**WHAT TO DO**
Output the listing exactly as written, apart from its pictures.
========================================
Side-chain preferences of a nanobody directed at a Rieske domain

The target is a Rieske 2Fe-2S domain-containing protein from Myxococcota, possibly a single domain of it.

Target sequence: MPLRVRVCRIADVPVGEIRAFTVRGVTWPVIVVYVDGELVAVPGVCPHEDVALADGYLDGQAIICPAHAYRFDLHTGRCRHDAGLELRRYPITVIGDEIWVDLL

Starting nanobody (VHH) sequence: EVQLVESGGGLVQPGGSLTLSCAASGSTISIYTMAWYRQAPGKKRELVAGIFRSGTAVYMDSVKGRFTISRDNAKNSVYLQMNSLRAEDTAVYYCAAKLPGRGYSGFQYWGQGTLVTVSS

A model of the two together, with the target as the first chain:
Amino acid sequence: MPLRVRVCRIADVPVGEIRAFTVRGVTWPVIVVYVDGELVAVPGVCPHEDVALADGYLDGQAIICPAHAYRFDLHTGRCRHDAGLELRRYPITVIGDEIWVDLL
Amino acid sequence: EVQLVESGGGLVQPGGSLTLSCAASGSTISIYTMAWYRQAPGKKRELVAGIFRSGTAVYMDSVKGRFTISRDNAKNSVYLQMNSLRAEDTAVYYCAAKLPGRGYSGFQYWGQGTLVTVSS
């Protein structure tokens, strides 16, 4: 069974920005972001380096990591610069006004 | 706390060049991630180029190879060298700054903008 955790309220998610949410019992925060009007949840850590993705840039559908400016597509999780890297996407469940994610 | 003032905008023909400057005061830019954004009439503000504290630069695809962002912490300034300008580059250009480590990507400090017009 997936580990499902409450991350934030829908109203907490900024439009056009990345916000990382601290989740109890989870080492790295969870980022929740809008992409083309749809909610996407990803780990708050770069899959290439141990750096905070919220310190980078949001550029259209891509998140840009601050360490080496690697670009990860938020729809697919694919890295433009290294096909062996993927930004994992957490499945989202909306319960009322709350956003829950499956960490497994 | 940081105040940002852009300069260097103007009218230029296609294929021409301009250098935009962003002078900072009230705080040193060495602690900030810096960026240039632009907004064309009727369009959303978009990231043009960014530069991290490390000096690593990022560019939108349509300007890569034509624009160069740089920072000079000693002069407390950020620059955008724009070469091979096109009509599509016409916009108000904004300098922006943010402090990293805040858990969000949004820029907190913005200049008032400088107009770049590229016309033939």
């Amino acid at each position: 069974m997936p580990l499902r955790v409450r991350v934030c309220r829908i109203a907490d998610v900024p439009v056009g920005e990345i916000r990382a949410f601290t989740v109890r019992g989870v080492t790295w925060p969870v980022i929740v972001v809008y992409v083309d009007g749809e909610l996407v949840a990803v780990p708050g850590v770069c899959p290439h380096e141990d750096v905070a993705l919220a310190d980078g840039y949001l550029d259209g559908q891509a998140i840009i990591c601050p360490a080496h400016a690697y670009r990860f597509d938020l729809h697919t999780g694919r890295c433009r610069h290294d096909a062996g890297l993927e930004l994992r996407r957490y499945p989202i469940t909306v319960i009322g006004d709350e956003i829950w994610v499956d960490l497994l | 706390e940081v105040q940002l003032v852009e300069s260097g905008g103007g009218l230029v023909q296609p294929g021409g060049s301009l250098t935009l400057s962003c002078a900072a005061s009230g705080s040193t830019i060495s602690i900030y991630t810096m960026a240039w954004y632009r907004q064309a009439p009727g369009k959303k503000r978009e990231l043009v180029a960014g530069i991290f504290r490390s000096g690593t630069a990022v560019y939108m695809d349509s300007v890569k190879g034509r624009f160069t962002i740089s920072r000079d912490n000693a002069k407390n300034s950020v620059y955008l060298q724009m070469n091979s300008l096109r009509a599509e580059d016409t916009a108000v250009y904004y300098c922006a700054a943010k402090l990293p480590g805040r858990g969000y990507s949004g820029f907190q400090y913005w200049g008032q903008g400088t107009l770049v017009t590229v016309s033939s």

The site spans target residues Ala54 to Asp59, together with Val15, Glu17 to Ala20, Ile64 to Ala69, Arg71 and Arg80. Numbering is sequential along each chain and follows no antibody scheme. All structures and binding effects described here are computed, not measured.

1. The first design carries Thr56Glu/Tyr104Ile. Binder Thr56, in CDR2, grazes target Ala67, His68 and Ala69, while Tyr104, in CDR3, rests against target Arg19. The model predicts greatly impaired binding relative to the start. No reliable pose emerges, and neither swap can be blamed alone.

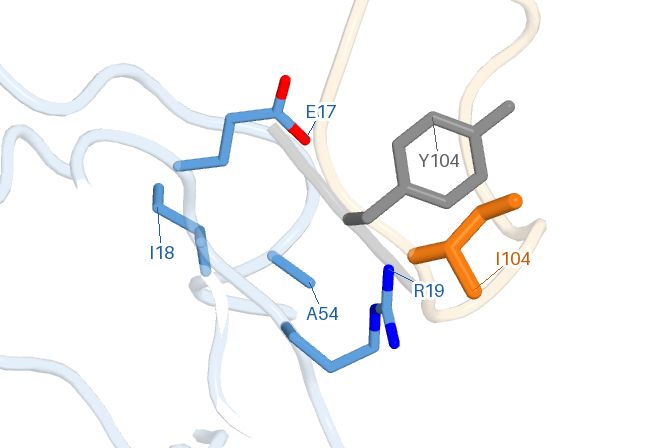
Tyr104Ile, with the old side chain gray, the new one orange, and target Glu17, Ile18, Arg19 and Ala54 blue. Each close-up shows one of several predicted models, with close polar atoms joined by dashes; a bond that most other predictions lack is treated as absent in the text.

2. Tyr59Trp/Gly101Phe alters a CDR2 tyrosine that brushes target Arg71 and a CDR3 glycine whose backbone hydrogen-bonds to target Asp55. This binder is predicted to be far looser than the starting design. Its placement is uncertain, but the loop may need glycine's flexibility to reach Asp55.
========================================
**EXPECTED ANSWER**
Side-chain preferences of a nanobody directed at a Rieske domain

The target is a Rieske 2Fe-2S domain-containing protein from Myxococcota, possibly a single domain of it.

Target sequence: MPLRVRVCRIADVPVGEIRAFTVRGVTWPVIVVYVDGELVAVPGVCPHEDVALADGYLDGQAIICPAHAYRFDLHTGRCRHDAGLELRRYPITVIGDEIWVDLL

Starting nanobody (VHH) sequence: EVQLVESGGGLVQPGGSLTLSCAASGSTISIYTMAWYRQAPGKKRELVAGIFRSGTAVYMDSVKGRFTISRDNAKNSVYLQMNSLRAEDTAVYYCAAKLPGRGYSGFQYWGQGTLVTVSS

A model of the two together, with the target as the first chain:
Amino acid sequence: MPLRVRVCRIADVPVGEIRAFTVRGVTWPVIVVYVDGELVAVPGVCPHEDVALADGYLDGQAIICPAHAYRFDLHTGRCRHDAGLELRRYPITVIGDEIWVDLL
Amino acid sequence: EVQLVESGGGLVQPGGSLTLSCAASGSTISIYTMAWYRQAPGKKRELVAGIFRSGTAVYMDSVKGRFTISRDNAKNSVYLQMNSLRAEDTAVYYCAAKLPGRGYSGFQYWGQGTLVTVSS
């Protein structure tokens, strides 16, 4: 069974920005972001380096990591610069006004 | 706390060049991630180029190879060298700054903008 955790309220998610949410019992925060009007949840850590993705840039559908400016597509999780890297996407469940994610 | 003032905008023909400057005061830019954004009439503000504290630069695809962002912490300034300008580059250009480590990507400090017009 997936580990499902409450991350934030829908109203907490900024439009056009990345916000990382601290989740109890989870080492790295969870980022929740809008992409083309749809909610996407990803780990708050770069899959290439141990750096905070919220310190980078949001550029259209891509998140840009601050360490080496690697670009990860938020729809697919694919890295433009290294096909062996993927930004994992957490499945989202909306319960009322709350956003829950499956960490497994 | 940081105040940002852009300069260097103007009218230029296609294929021409301009250098935009962003002078900072009230705080040193060495602690900030810096960026240039632009907004064309009727369009959303978009990231043009960014530069991290490390000096690593990022560019939108349509300007890569034509624009160069740089920072000079000693002069407390950020620059955008724009070469091979096109009509599509016409916009108000904004300098922006943010402090990293805040858990969000949004820029907190913005200049008032400088107009770049590229016309033939």
């Amino acid at each position: 069974m997936p580990l499902r955790v409450r991350v934030c309220r829908i109203a907490d998610v900024p439009v056009g920005e990345i916000r990382a949410f601290t989740v109890r019992g989870v080492t790295w925060p969870v980022i929740v972001v809008y992409v083309d009007g749809e909610l996407v949840a990803v780990p708050g850590v770069c899959p290439h380096e141990d750096v905070a993705l919220a310190d980078g840039y949001l550029d259209g559908q891509a998140i840009i990591c601050p360490a080496h400016a690697y670009r990860f597509d938020l729809h697919t999780g694919r890295c433009r610069h290294d096909a062996g890297l993927e930004l994992r996407r957490y499945p989202i469940t909306v319960i009322g006004d709350e956003i829950w994610v499956d960490l497994l | 706390e940081v105040q940002l003032v852009e300069s260097g905008g103007g009218l230029v023909q296609p294929g021409g060049s301009l250098t935009l400057s962003c002078a900072a005061s009230g705080s040193t830019i060495s602690i900030y991630t810096m960026a240039w954004y632009r907004q064309a009439p009727g369009k959303k503000r978009e990231l043009v180029a960014g530069i991290f504290r490390s000096g690593t630069a990022v560019y939108m695809d349509s300007v890569k190879g034509r624009f160069t962002i740089s920072r000079d912490n000693a002069k407390n300034s950020v620059y955008l060298q724009m070469n091979s300008l096109r009509a599509e580059d016409t916009a108000v250009y904004y300098c922006a700054a943010k402090l990293p480590g805040r858990g969000y990507s949004g820029f907190q400090y913005w200049g008032q903008g400088t107009l770049v017009t590229v016309s033939s």

The site spans target residues Ala54 to Asp59, together with Val15, Glu17 to Ala20, Ile64 to Ala69, Arg71 and Arg80. Numbering is sequential along each chain and follows no antibody scheme. All structures and binding effects described here are computed, not measured.

1. The first design carries Thr56Glu/Tyr104Ile. Binder Thr56, in CDR2, grazes target Ala67, His68 and Ala69, while Tyr104, in CDR3, rests against target Arg19. The model predicts greatly impaired binding relative to the start. No reliable pose emerges, and neither swap can be blamed alone.

Tyr104Ile, with the old side chain gray, the new one orange, and target Glu17, Ile18, Arg19 and Ala54 blue. Each close-up shows one of several predicted models, with close polar atoms joined by dashes; a bond that most other predictions lack is treated as absent in the text.

2. Tyr59Trp/Gly101Phe alters a CDR2 tyrosine that brushes target Arg71 and a CDR3 glycine whose backbone hydrogen-bonds to target Asp55. This binder is predicted to be far looser than the starting design. Its placement is uncertain, but the loop may need glycine's flexibility to reach Asp55.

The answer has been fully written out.